I’m currently on the opposite side of Florida from where I usually live.  I agreed to come over to this side with my dad, not knowing that tropical storm Fay would effectively be following us across the state.  When we left it seemed like it would be going up the west side of Florida; by the time we got over here there was a tornado warning in the county where we’re staying.

All of Florida is in a declared state of emergency.  There’s a tornado warning on in this county for the next couple of hours, and a Hurricane Watch on until at least the middle of the day tomorrow.  What to do in this time of crisis?  Go down t’ pub.

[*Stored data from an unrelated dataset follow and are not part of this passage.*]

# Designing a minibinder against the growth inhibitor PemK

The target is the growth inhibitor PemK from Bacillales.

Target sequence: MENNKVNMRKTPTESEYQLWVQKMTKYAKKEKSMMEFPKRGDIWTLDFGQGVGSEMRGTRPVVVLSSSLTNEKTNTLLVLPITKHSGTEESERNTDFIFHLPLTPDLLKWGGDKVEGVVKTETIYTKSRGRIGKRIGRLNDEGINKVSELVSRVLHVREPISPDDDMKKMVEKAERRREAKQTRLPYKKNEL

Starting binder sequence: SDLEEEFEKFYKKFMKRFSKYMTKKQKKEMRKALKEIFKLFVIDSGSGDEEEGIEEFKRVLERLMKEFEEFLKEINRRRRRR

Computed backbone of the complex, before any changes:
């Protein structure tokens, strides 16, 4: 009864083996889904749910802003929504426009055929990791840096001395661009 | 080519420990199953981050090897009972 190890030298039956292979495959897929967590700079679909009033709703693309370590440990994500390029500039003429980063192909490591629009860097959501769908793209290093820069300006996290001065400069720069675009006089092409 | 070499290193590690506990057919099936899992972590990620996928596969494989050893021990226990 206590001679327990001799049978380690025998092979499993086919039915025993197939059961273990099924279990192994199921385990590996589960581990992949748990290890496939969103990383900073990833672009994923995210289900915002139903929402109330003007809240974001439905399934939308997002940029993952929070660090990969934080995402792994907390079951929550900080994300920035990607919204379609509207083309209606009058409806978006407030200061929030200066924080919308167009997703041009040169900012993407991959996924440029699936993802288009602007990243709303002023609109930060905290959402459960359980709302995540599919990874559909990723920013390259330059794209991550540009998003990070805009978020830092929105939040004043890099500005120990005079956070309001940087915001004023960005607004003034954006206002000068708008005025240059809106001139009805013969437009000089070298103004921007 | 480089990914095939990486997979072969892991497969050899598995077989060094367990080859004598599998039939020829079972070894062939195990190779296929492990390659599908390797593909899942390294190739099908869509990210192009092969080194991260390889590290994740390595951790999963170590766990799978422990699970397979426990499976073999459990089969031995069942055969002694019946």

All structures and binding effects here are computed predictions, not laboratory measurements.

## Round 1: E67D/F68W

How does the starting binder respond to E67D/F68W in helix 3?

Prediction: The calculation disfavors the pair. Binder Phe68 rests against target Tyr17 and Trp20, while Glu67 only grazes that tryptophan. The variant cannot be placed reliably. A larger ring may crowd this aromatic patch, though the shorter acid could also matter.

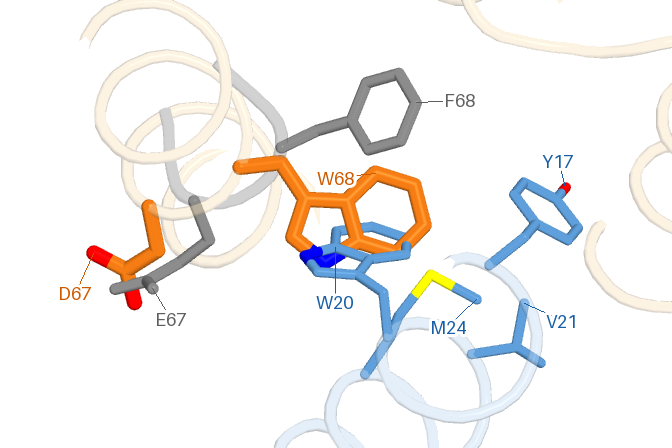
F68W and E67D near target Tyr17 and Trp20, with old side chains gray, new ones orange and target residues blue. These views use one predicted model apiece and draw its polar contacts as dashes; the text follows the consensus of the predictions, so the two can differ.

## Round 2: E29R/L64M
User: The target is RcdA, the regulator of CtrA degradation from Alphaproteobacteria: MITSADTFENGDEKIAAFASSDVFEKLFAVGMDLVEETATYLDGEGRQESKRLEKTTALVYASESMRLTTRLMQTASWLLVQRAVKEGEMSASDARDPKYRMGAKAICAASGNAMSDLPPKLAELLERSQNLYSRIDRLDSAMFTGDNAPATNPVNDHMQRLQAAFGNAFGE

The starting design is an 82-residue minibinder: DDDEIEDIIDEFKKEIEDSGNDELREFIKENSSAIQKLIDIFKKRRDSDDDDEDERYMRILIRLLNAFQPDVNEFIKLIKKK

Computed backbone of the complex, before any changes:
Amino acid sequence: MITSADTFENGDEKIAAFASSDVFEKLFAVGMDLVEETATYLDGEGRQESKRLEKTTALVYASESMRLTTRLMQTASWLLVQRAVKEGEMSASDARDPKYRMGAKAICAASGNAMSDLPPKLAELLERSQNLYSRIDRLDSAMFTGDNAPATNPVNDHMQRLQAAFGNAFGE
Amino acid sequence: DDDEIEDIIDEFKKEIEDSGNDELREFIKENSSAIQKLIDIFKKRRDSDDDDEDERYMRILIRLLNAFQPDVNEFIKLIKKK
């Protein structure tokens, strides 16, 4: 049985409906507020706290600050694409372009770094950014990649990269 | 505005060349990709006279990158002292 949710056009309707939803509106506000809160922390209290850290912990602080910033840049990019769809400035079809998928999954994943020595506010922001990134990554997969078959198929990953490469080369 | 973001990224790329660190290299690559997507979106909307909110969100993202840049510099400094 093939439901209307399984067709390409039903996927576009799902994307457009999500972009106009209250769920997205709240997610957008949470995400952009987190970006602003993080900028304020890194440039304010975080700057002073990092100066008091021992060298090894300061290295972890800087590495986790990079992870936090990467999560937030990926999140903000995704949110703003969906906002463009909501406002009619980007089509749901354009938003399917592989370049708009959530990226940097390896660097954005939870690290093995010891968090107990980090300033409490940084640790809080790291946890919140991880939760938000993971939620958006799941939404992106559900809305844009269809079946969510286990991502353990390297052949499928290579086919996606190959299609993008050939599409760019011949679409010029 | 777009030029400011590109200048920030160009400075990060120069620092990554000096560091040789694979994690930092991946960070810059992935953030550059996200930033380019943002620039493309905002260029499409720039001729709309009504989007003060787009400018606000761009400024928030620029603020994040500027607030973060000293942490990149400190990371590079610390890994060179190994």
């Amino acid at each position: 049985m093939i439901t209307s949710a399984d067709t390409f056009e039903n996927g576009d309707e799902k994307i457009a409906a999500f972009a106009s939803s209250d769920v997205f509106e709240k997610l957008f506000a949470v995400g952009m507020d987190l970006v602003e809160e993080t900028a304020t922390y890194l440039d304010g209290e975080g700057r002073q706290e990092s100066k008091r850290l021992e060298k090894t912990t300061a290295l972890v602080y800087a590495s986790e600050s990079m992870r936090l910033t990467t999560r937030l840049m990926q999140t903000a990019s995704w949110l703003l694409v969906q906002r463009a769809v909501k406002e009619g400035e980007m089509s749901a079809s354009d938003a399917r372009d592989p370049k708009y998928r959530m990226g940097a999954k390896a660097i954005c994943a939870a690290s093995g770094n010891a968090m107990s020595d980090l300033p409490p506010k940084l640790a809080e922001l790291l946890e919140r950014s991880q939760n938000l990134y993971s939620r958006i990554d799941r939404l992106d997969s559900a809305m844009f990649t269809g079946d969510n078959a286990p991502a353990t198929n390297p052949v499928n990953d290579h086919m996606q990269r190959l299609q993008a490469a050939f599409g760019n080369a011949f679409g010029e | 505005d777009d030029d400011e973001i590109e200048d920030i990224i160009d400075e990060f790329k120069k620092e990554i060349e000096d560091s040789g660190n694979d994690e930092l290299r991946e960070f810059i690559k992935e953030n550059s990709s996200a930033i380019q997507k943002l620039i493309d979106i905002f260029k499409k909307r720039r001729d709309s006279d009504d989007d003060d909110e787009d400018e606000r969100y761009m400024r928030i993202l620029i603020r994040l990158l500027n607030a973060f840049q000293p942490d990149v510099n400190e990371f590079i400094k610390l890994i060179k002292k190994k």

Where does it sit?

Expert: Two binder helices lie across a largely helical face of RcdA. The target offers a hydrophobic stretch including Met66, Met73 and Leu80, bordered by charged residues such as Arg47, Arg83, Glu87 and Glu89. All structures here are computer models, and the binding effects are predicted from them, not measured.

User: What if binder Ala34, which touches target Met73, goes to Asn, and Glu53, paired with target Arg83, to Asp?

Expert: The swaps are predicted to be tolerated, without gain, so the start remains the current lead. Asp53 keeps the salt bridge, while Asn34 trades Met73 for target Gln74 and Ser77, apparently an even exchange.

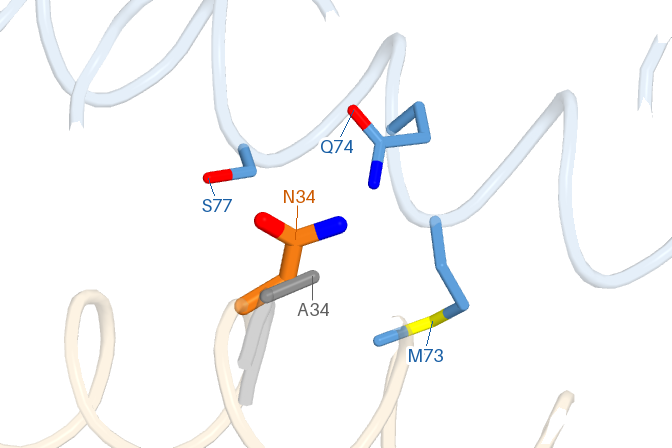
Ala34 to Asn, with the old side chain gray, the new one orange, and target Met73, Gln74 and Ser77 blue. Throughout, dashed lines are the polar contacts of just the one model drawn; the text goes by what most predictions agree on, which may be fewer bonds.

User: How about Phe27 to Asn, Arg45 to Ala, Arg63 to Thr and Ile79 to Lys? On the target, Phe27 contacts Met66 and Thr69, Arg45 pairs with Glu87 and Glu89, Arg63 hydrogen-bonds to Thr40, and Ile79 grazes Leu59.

 In Boca Raton there is a pub called The Blue Anchor.  I mean a genuine, transported board-by-board over from Chauncery Lane in London pub.  When we saw the tornado warning, the first thing Dad and I did was go out and have a Boddington’s.  (Actually the first thing Dad did was jump in the outdoor hot tub at our hotel, reasoning that the weather was only going to get worse as time went on.  I suppose ultimately he wasn’t wrong.) 

English pubs, true English pubs, have a definite air of indestructibility about them.  This is epitomized in the film Shaun of the Dead, a comic send-up of Dawn of the Dead in which Simon Pegg and sidekick Nick Frost attempt to fight off legions of zombies within the sacrosanct haven of The Winchester (the local pub, if you don’t already know this from watching it way too many times while dropping popcorn crumbs irretrievably under the couch cushions.)  When there is a crisis, an English pub is the best place to be.  Sturdy, full of entertainment (if the power goes out and the jukebox fails, there are an endless supply of silly pub games to play), stocked with food (even if it’s just crisps) and most importantly, well provisioned with drink.  If things are REALLY bad (zombies have just eaten five of your close friends and possibly a relative), you can still count on a good pint.

 Incidentally, British pints are about a quarter of a cup larger than American pints, because we use slightly different versions of the Imperial Measurement system.  This takes a little bit of the sting out of paying for a British pint…but only a little bit.

 We’re now back in the hotel but I’m trying to hang on to that solid, confident feeling that an English pub imparts.  (A good portion of sticky toffee pudding usually helps in that department.)  Perhaps the sturdy dependability of an English pub lies not within its walls, but rather is a state of mind.  I shall ponder this strategy as Fay approaches.